(Records drawn from a dataset)
..............................
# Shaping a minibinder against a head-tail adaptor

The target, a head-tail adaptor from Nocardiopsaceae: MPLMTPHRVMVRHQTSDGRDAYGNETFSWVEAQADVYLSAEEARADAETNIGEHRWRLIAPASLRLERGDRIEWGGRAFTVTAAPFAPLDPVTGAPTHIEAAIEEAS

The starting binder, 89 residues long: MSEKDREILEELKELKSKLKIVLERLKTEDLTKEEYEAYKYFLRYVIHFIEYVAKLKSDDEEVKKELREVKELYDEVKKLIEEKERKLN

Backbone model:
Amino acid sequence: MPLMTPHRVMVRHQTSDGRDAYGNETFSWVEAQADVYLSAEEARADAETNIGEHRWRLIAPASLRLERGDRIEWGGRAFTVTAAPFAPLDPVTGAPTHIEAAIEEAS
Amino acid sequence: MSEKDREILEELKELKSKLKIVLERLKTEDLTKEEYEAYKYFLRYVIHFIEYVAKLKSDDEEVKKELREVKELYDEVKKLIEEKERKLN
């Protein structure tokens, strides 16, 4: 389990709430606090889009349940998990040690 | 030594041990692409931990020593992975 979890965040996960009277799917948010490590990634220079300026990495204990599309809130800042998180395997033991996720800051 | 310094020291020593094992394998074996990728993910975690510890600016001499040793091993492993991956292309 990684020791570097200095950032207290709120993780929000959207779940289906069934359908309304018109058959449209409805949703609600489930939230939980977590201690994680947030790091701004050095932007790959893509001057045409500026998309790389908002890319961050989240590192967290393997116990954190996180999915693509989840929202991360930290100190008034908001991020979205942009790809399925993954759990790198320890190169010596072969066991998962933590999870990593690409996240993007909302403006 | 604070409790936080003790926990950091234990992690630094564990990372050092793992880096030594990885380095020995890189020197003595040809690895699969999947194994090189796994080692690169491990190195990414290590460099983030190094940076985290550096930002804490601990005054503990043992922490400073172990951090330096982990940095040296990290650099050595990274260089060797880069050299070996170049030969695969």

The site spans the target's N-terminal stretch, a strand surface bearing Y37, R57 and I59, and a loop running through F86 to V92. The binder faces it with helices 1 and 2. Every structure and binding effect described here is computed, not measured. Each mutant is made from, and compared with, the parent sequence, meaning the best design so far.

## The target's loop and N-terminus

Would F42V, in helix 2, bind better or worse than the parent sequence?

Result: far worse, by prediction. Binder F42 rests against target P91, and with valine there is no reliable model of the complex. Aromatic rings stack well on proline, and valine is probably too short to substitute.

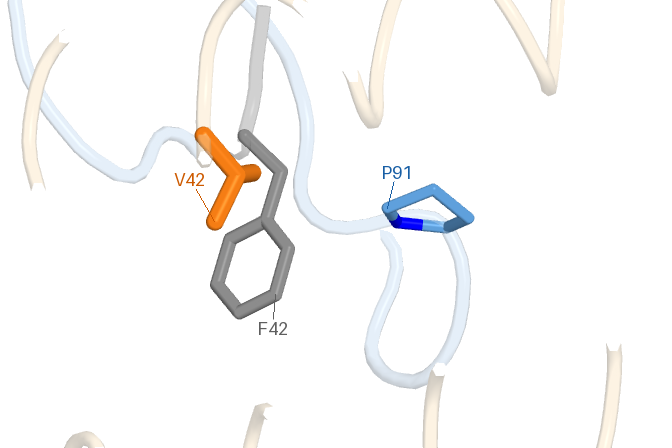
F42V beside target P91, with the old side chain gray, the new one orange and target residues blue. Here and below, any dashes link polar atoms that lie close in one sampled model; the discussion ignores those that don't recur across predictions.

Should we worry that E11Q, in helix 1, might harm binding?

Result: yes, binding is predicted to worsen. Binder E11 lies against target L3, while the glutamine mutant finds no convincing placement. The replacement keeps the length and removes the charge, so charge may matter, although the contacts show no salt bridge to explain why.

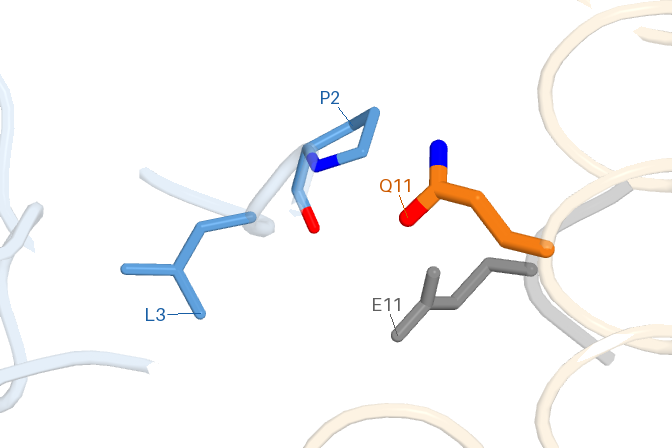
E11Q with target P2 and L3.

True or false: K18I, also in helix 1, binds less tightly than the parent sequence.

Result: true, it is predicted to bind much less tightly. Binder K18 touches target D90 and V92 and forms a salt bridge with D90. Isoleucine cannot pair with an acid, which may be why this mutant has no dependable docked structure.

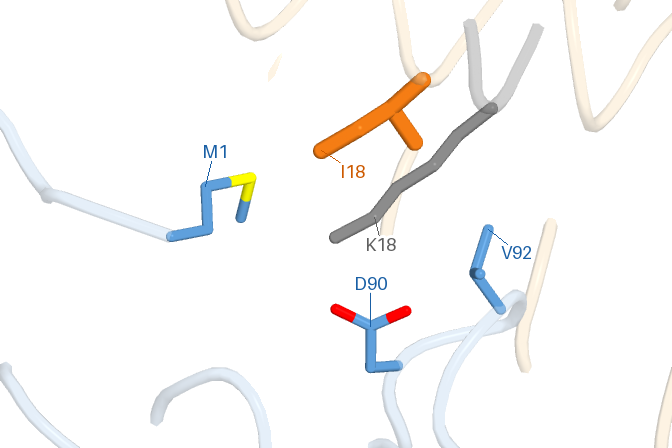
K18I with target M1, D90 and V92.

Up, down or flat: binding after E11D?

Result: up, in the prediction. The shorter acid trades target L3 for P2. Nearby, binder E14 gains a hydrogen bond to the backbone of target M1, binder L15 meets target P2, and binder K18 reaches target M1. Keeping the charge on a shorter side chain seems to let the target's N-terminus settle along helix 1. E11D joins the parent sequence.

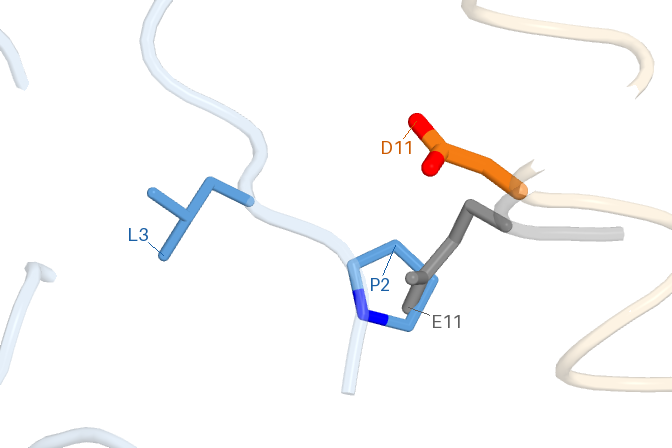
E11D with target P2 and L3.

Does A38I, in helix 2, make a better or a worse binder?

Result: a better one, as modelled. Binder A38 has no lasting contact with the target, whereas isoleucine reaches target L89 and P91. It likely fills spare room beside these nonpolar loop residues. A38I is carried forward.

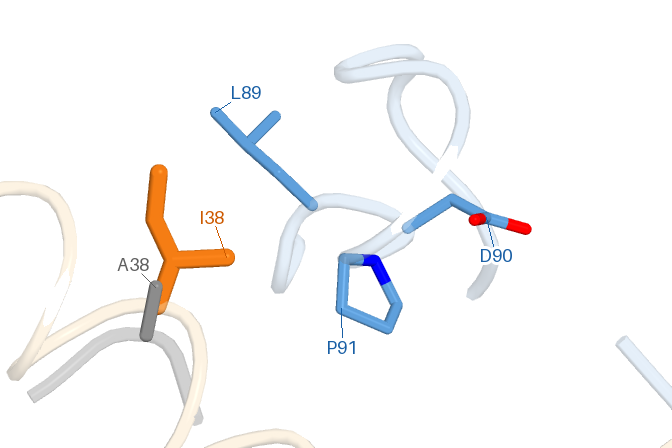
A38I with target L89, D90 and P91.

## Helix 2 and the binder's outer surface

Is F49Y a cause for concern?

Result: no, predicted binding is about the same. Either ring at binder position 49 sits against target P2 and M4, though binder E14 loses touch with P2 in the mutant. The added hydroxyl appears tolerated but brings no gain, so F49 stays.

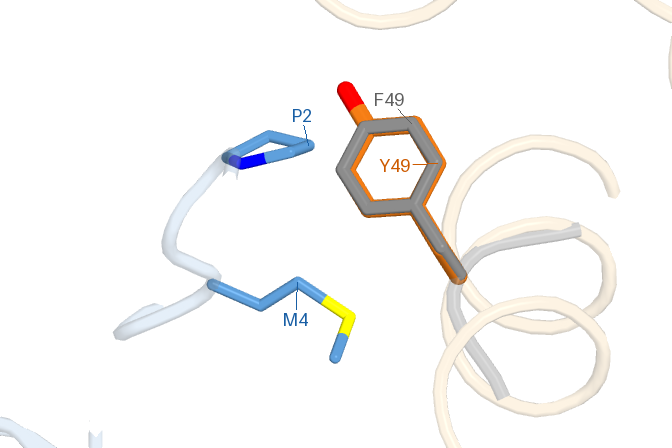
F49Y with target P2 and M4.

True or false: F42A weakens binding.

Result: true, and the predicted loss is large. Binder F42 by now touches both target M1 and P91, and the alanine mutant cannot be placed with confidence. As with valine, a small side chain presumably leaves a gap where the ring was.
..............................
Exercise directions:
If a line in the records includes the string "charge", copy it.

Output of the task:
Result: yes, binding is predicted to worsen. Binder E11 lies against target L3, while the glutamine mutant finds no convincing placement. The replacement keeps the length and removes the charge, so charge may matter, although the contacts show no salt bridge to explain why.
Result: up, in the prediction. The shorter acid trades target L3 for P2. Nearby, binder E14 gains a hydrogen bond to the backbone of target M1, binder L15 meets target P2, and binder K18 reaches target M1. Keeping the charge on a shorter side chain seems to let the target's N-terminus settle along helix 1. E11D joins the parent sequence.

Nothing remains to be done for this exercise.